-- The input follows --

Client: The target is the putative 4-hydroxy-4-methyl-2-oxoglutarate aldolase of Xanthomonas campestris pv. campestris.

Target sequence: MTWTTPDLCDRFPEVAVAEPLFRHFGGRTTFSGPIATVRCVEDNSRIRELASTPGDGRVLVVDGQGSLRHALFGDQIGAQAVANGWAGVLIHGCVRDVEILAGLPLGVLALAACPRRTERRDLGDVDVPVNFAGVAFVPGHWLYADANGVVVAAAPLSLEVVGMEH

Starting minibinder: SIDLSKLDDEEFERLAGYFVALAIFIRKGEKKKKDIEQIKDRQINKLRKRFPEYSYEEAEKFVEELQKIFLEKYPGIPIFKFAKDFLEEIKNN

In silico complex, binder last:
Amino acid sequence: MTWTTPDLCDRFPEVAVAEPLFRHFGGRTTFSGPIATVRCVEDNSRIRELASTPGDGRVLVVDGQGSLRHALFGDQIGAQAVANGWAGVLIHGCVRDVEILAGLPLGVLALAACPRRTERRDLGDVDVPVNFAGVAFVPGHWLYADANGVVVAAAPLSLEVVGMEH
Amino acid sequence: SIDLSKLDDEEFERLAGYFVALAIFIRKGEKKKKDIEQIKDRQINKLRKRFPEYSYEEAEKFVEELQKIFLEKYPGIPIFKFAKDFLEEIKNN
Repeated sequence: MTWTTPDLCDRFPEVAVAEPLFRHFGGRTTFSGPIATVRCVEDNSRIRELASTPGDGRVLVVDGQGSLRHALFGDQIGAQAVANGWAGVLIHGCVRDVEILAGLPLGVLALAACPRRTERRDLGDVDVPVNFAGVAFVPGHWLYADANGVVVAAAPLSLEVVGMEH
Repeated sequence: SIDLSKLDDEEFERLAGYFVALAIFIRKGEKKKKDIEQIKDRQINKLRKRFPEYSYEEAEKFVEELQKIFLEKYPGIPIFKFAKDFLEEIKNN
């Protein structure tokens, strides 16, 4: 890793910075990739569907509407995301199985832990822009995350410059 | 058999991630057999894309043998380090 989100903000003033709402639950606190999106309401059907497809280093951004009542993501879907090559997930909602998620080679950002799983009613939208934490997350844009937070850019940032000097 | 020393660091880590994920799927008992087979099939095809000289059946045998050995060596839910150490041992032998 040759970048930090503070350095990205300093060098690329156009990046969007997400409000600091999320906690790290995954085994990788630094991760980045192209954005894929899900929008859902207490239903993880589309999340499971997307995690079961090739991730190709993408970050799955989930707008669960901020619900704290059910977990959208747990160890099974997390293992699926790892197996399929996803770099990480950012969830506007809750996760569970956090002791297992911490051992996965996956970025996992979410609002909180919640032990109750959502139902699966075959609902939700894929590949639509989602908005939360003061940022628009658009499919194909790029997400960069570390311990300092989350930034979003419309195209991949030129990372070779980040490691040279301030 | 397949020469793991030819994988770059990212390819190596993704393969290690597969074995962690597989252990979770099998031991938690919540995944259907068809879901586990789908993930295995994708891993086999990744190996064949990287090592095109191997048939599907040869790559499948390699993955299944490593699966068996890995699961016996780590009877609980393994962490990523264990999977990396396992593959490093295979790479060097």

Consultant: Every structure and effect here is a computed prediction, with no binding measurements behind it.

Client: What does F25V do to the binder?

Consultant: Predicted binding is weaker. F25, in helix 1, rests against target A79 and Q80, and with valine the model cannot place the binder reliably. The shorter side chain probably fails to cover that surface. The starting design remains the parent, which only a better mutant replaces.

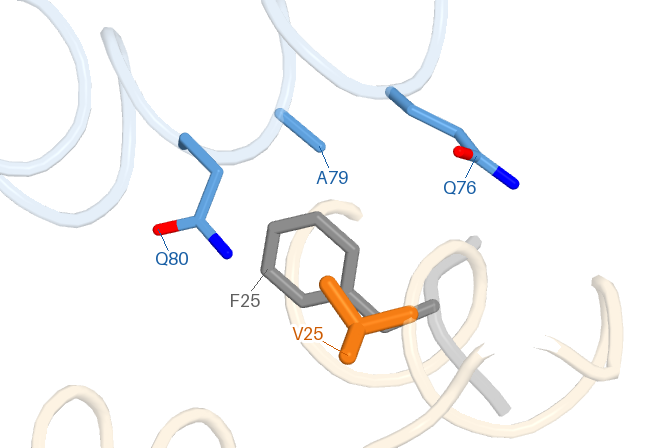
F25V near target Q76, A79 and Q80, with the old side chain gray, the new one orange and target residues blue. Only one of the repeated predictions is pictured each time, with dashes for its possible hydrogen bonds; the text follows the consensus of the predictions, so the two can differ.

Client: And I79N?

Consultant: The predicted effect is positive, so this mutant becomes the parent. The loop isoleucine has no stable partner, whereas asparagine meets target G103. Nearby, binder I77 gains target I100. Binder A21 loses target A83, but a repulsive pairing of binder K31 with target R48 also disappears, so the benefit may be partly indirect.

-- The input concluded --
-- The input follows --

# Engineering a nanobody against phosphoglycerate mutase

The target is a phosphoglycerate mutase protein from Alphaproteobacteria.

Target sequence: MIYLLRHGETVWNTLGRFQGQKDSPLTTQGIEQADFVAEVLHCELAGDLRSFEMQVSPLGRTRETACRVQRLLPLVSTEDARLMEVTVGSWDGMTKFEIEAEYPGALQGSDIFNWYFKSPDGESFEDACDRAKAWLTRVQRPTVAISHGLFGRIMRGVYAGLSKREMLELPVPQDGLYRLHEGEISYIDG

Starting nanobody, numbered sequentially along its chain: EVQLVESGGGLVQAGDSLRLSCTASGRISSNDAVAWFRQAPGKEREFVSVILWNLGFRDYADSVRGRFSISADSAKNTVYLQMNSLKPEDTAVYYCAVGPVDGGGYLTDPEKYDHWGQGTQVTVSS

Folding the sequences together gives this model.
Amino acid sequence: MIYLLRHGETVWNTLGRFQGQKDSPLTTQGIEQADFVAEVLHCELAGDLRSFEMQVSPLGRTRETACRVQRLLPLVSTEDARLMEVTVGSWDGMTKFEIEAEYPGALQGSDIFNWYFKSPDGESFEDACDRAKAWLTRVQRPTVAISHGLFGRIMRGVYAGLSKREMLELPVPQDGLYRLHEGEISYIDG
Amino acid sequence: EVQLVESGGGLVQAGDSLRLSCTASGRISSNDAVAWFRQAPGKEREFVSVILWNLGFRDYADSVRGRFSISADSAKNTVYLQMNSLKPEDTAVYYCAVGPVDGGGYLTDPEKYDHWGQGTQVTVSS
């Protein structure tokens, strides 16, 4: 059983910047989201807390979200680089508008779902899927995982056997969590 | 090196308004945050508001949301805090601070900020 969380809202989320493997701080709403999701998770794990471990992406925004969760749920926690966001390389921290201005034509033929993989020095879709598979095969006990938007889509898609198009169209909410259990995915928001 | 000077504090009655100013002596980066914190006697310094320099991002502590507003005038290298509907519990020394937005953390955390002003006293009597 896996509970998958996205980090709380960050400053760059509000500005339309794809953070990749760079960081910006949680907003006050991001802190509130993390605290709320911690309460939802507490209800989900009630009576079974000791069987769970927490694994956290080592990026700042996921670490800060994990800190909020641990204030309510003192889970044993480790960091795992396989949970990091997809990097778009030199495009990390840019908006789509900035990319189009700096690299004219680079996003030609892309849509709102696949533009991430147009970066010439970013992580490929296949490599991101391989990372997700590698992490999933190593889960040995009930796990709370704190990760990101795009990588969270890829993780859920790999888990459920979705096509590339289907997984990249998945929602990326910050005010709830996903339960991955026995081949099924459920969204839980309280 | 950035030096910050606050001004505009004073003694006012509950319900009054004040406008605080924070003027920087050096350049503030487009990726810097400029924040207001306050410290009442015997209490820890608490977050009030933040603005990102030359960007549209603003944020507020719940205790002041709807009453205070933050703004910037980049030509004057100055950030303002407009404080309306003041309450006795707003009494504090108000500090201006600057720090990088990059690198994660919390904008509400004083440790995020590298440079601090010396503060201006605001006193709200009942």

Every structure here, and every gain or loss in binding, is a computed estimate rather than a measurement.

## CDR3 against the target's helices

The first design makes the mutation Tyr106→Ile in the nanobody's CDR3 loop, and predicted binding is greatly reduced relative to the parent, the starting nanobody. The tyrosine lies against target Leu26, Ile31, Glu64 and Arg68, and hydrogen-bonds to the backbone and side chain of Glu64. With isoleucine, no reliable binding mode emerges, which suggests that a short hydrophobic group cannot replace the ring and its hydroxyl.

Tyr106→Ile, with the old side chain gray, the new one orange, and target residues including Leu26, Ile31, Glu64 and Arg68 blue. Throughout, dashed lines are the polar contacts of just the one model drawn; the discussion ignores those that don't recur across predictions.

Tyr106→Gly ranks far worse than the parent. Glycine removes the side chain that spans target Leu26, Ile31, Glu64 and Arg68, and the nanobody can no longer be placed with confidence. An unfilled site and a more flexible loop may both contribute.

-- The input concluded --

#### The problem:
Using the records above, gather all lines where the string "phosphoglycerate" is present.

#### Answer to this exercise:
# Engineering a nanobody against phosphoglycerate mutase
The target is a phosphoglycerate mutase protein from Alphaproteobacteria.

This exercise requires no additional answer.